Count every line in the data below where "protein" occurs, then state that number and nothing more.

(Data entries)
- - -

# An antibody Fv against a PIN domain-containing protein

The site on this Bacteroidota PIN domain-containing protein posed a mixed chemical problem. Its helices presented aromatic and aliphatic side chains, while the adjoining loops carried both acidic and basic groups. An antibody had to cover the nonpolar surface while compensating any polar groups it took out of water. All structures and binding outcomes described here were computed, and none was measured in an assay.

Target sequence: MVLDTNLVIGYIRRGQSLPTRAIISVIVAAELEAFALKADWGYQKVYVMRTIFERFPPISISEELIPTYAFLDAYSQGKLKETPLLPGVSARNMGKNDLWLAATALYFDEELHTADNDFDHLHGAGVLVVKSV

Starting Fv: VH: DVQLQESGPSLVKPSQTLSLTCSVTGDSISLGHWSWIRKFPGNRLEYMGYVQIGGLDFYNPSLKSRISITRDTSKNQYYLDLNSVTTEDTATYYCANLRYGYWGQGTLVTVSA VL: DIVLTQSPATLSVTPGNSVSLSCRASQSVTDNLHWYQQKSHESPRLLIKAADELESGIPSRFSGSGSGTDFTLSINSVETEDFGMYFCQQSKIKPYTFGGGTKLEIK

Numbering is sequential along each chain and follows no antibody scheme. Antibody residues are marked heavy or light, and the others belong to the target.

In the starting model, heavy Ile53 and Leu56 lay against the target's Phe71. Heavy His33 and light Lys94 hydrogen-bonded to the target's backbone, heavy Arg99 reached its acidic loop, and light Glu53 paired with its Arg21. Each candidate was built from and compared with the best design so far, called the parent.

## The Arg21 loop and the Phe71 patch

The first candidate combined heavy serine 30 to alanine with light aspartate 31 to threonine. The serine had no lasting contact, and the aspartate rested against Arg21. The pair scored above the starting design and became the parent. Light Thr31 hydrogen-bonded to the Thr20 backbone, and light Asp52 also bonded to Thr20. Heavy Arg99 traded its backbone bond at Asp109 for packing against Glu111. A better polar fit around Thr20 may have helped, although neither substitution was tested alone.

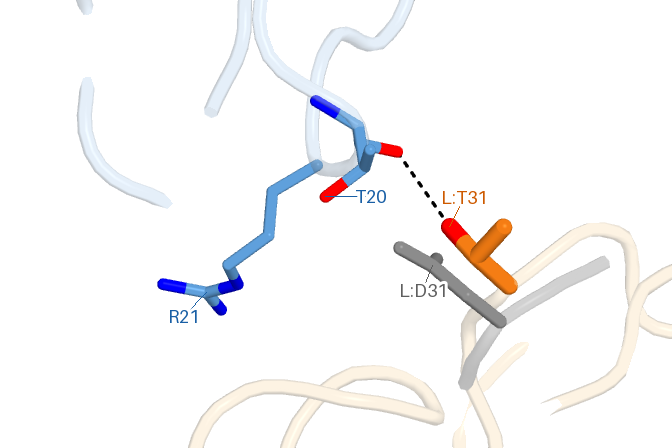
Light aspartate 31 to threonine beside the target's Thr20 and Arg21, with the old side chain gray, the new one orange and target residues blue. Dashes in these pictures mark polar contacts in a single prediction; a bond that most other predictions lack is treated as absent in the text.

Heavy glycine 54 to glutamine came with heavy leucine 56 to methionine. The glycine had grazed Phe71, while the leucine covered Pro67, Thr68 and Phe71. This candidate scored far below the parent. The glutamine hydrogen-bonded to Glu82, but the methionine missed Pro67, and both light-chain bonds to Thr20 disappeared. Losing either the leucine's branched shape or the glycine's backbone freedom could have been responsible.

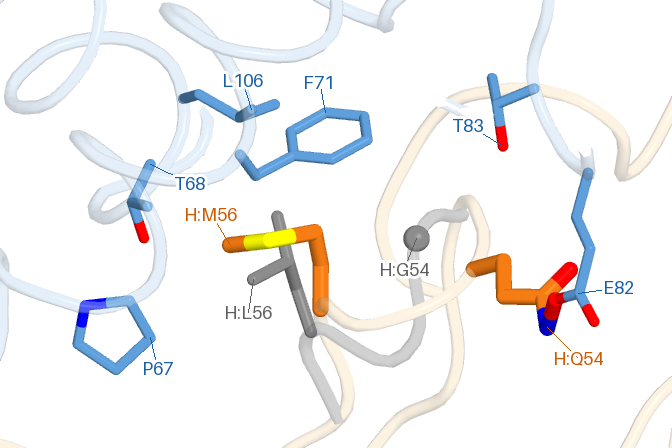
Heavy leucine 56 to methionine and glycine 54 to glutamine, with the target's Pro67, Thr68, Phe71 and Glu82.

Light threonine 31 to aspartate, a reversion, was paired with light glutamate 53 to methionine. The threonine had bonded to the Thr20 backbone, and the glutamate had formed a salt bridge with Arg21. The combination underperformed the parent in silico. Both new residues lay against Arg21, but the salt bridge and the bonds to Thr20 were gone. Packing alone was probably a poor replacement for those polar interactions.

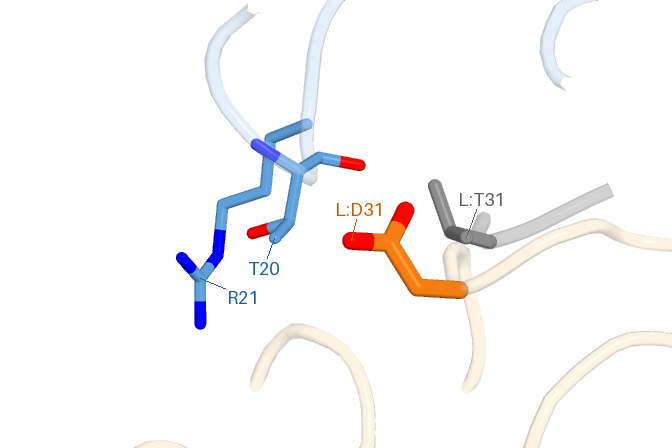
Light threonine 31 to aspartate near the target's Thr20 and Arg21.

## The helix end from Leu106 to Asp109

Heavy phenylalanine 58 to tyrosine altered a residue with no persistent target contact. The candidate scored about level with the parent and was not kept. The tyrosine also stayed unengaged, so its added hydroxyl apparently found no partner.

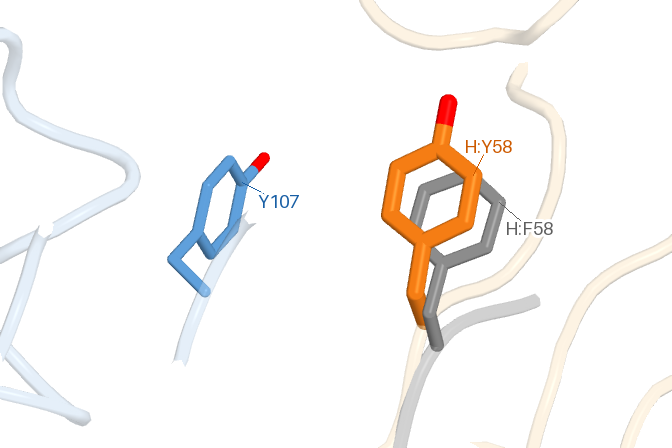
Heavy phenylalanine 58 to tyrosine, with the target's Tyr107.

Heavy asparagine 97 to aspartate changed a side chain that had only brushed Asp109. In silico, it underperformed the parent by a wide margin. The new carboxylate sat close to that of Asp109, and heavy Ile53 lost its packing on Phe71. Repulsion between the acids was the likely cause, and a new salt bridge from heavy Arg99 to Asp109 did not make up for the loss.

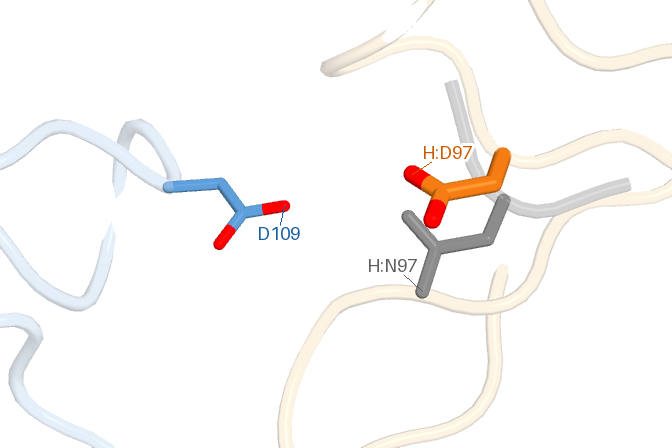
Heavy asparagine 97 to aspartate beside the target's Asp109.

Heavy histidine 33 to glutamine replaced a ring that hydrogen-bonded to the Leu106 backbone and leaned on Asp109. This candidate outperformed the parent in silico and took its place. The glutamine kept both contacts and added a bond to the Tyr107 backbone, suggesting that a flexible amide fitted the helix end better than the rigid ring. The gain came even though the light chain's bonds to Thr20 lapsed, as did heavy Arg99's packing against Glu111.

- - -

- **Task result**
2